Meanwhile, the MEP dollar -also valued with the Global 2030-, increased $3.9 or 1.4% to $288.13, while the gap with the wholesaler reached 111.6%.
This happened in a context in which the market began to show some signs of a certain impatience awaiting progress on the economic announcements made by the Minister of the Economy, Sergio Massa. Despite this, the Central Bank began to reverse the strong sales in the foreign exchange market for several days.
The Central Bank maintained this Friday the purchase position in the market and made a balance of US$5 million at the wheel. In this way, he accumulated almost US $ 145 million in the last seven days.
After posting its second rise in a row, pressured by sharp advances in financial exchange rates, the blue dollar rose $2 to close at $295, according to a field survey in the Black Market of Currencies.
Financial exchange rates bounced sharply again as investors continue to expect “sharp developments on economic imbalances,” market players commented. Many anticipate that the “super rate” would only act as a bridge to buy time in the implementation of the measures.

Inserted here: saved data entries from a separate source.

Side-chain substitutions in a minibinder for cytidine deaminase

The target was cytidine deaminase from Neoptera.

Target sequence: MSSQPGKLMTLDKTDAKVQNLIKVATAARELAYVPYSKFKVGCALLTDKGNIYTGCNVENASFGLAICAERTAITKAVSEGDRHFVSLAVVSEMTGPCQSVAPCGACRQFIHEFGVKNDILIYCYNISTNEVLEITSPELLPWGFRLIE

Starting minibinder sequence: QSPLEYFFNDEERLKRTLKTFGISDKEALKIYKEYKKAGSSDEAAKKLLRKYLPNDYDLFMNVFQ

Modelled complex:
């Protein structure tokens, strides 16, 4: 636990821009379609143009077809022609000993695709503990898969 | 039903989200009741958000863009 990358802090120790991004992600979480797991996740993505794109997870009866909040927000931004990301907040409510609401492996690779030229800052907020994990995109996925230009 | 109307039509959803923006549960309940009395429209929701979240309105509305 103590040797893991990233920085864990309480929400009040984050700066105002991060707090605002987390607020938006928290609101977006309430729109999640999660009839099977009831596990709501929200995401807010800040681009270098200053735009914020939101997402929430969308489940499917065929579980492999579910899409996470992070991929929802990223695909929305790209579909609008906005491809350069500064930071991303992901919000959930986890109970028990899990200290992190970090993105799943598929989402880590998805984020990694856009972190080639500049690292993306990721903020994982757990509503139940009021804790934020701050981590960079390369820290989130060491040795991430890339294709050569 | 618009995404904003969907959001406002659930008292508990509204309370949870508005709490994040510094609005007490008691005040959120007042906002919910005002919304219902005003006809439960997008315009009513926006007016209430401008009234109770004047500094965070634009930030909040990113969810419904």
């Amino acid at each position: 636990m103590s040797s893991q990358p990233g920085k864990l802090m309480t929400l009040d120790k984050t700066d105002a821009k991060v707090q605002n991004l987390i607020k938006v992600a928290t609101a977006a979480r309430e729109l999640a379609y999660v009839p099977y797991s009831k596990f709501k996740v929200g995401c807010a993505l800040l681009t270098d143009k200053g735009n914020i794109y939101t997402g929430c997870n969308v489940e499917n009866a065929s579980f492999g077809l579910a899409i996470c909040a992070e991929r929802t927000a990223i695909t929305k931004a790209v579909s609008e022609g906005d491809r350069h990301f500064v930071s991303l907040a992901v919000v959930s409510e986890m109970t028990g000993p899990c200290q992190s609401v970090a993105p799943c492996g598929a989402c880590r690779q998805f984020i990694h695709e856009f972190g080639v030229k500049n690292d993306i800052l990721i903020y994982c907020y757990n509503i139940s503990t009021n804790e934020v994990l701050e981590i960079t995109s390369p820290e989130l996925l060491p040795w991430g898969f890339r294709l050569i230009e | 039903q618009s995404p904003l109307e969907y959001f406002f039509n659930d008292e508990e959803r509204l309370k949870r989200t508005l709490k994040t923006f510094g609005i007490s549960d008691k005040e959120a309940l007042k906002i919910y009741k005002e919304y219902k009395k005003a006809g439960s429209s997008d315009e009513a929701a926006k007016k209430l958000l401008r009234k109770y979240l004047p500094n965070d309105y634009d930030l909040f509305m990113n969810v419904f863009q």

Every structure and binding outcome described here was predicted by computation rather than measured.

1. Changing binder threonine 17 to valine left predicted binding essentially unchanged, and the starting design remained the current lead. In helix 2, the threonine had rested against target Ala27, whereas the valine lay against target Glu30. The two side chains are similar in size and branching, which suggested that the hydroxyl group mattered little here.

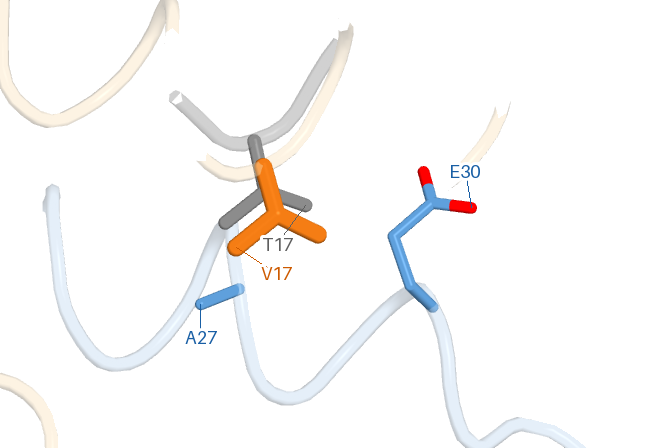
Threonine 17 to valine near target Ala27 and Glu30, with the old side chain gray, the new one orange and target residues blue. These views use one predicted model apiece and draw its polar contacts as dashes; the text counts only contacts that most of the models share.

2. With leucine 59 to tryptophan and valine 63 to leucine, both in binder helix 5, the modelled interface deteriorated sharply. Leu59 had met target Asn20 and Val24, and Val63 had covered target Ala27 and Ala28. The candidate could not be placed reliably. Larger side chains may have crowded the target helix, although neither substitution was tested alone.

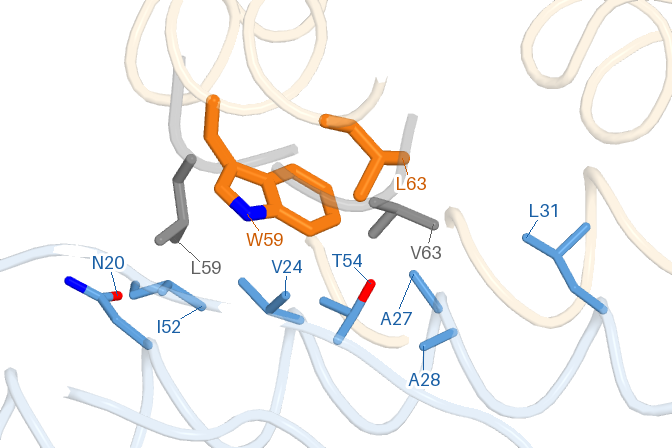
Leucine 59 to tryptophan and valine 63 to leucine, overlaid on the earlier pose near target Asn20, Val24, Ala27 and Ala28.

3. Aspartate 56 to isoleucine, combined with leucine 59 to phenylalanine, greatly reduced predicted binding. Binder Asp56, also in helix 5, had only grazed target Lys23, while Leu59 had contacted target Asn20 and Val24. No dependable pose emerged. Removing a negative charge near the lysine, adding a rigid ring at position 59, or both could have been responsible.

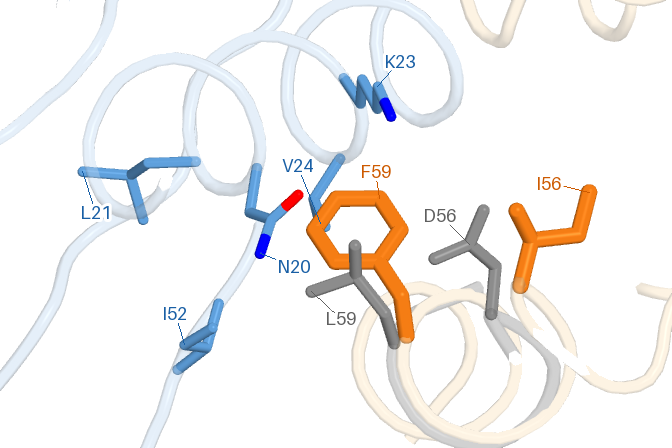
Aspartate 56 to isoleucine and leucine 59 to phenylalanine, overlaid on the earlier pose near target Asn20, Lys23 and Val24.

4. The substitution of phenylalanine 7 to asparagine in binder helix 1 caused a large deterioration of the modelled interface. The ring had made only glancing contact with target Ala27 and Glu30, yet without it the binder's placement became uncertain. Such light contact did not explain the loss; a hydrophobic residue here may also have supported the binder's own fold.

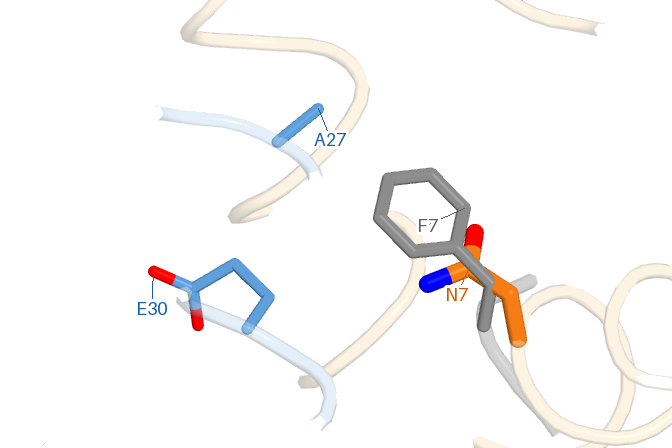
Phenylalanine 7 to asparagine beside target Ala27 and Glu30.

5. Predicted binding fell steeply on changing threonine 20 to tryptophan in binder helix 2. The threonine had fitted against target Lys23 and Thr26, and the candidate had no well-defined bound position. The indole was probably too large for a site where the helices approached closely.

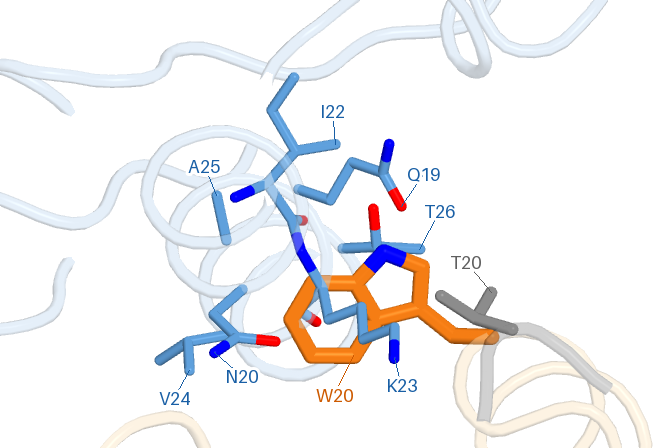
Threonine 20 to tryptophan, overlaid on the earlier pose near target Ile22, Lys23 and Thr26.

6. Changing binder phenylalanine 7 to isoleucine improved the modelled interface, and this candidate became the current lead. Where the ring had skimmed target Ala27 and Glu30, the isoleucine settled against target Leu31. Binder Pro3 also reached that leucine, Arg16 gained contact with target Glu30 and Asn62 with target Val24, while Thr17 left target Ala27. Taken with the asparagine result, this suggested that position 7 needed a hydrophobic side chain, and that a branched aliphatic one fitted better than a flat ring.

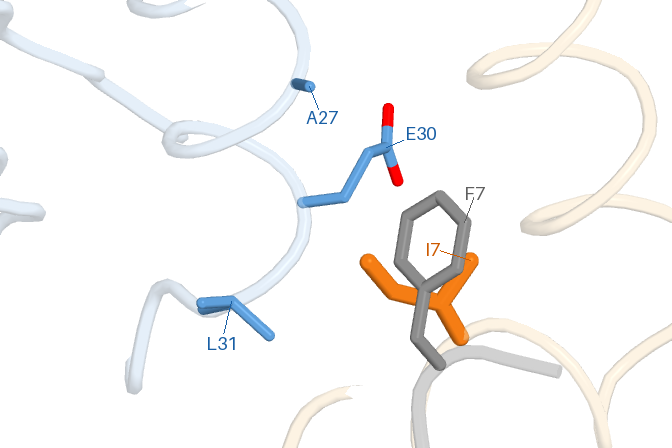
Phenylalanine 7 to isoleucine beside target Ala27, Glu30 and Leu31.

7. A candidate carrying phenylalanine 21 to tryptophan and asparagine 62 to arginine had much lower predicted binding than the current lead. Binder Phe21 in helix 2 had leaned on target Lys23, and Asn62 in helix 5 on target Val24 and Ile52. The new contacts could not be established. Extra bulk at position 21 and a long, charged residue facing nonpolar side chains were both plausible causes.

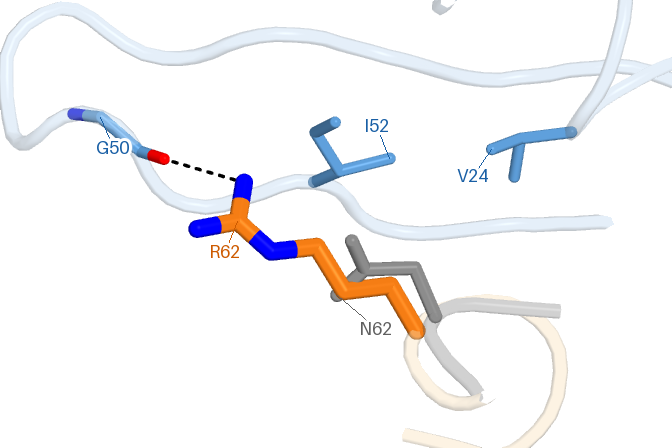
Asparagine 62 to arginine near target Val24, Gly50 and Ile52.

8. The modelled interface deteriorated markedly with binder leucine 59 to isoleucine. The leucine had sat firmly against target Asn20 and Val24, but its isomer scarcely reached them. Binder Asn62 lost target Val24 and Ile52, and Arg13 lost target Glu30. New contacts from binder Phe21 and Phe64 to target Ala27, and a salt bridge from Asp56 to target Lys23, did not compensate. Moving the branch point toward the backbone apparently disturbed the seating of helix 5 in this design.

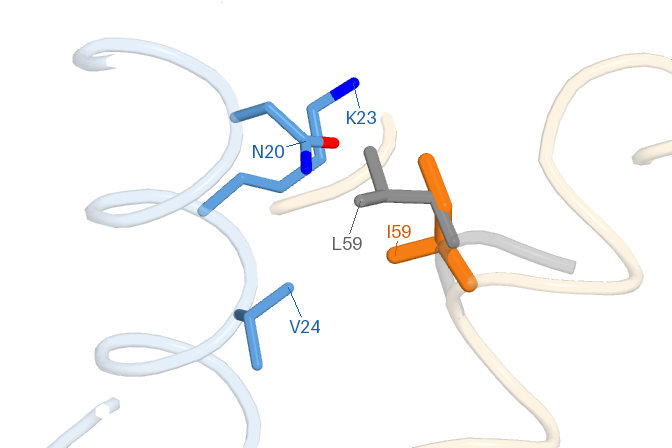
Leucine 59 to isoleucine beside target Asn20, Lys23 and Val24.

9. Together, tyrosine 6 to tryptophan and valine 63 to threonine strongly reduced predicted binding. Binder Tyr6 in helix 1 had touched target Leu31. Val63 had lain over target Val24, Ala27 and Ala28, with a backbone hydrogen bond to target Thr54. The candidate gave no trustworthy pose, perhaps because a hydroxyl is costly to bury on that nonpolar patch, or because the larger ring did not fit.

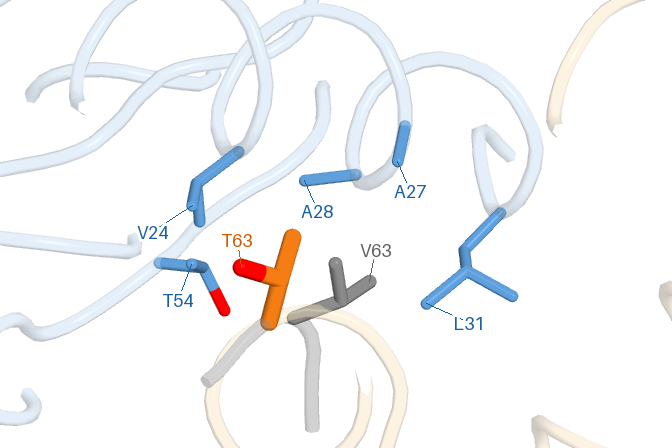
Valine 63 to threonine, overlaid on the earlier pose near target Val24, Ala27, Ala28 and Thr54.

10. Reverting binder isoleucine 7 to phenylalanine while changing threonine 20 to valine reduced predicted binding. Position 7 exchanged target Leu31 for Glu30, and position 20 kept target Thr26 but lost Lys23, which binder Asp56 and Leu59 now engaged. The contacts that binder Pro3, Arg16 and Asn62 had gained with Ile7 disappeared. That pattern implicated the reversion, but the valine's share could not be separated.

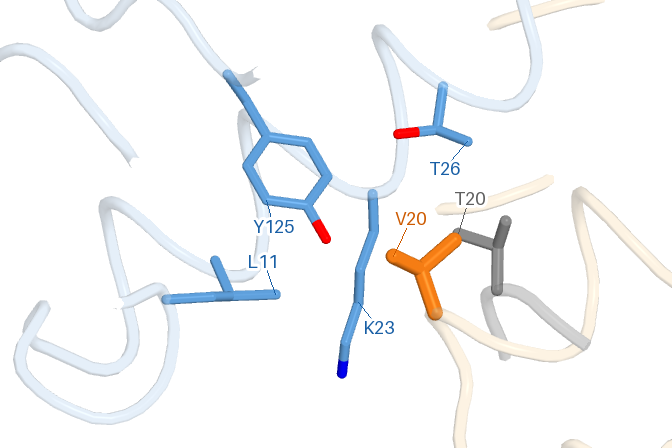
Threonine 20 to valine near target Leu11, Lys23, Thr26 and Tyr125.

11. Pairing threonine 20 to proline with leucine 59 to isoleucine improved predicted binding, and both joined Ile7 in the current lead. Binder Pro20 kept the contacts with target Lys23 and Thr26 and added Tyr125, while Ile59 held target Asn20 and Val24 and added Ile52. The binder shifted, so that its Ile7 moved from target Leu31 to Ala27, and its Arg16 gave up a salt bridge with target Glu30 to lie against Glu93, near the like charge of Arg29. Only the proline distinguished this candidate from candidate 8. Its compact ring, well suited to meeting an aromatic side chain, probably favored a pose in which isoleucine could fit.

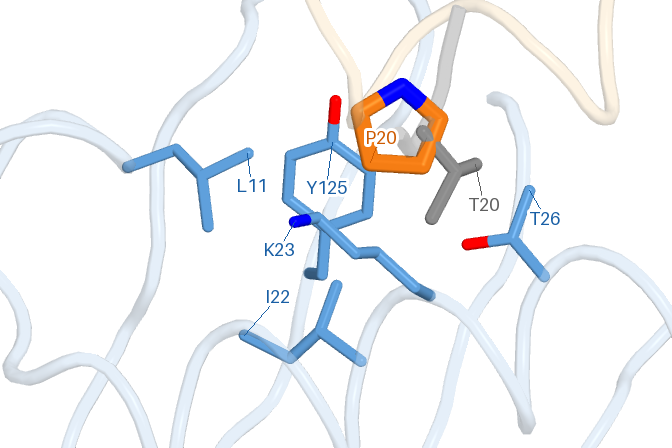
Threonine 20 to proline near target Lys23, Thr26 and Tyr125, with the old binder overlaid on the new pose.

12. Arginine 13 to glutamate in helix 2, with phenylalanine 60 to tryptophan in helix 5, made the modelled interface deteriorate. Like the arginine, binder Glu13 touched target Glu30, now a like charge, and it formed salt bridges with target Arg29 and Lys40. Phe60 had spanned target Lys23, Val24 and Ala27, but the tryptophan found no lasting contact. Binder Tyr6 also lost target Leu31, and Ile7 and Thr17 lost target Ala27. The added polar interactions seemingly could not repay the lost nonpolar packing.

“Friendly news is expected for the market from the fiscal front and the accumulation of reserves, through a prompt implementation of measures, which may reflect short-term results,” a market operator told this medium.
Another source remarked that “no modifications have yet been made to the mechanism known as the ‘soybean dollar’, which has been unsuccessful in accelerating the commercialization of the harvest.” “It is said that improvements would be made, but it will be necessary to see if they are sufficient to accelerate the commercialization by the producers.”, he analyzed.
This week the first operations of the new mechanism to increase the flow of foreign currency by large agro-export firms were carried out. Although the amounts involved were not known, from the chamber that brings together grain and oil exporters (CIARA-CEC) they reported that the first operations of special accounts and correspondents in dollars for pre-financing and advances based on the latest Central Bank circulars have had a positive balance.
On the other hand, analysts linked the sharp rise in the CCL to the liquidation of a bond in pesos at a fixed rate, issued by the Macrista administration, which was held by foreign investors.
“In recent days, the sale movement of TO26 was noted, which is a bond in pesos that is generally placed with foreign investors. Every time it moves a lot, there ends up being a jump in the exchange rate. They are investors who leave that bond to go for the cash dollar with liquidation. We are seeing those sales that occurred in the last 48 hours and that end today putting pressure on the CCL“, said to Ambit the financial analyst Christian Butler.
In this framework, the savings dollar or solidarity dollar-which includes 30% of the PAÍS tax and the deductible 35% of Income Tax and Personal Assets- increased $1.11 or 0.5% to $236.05. For its part, the tourist dollar or card -retail plus COUNTRY Tax, and a perception of 45% deductible from Income Tax and Personal Assets- advanced $1.17 0.5% at $250.36.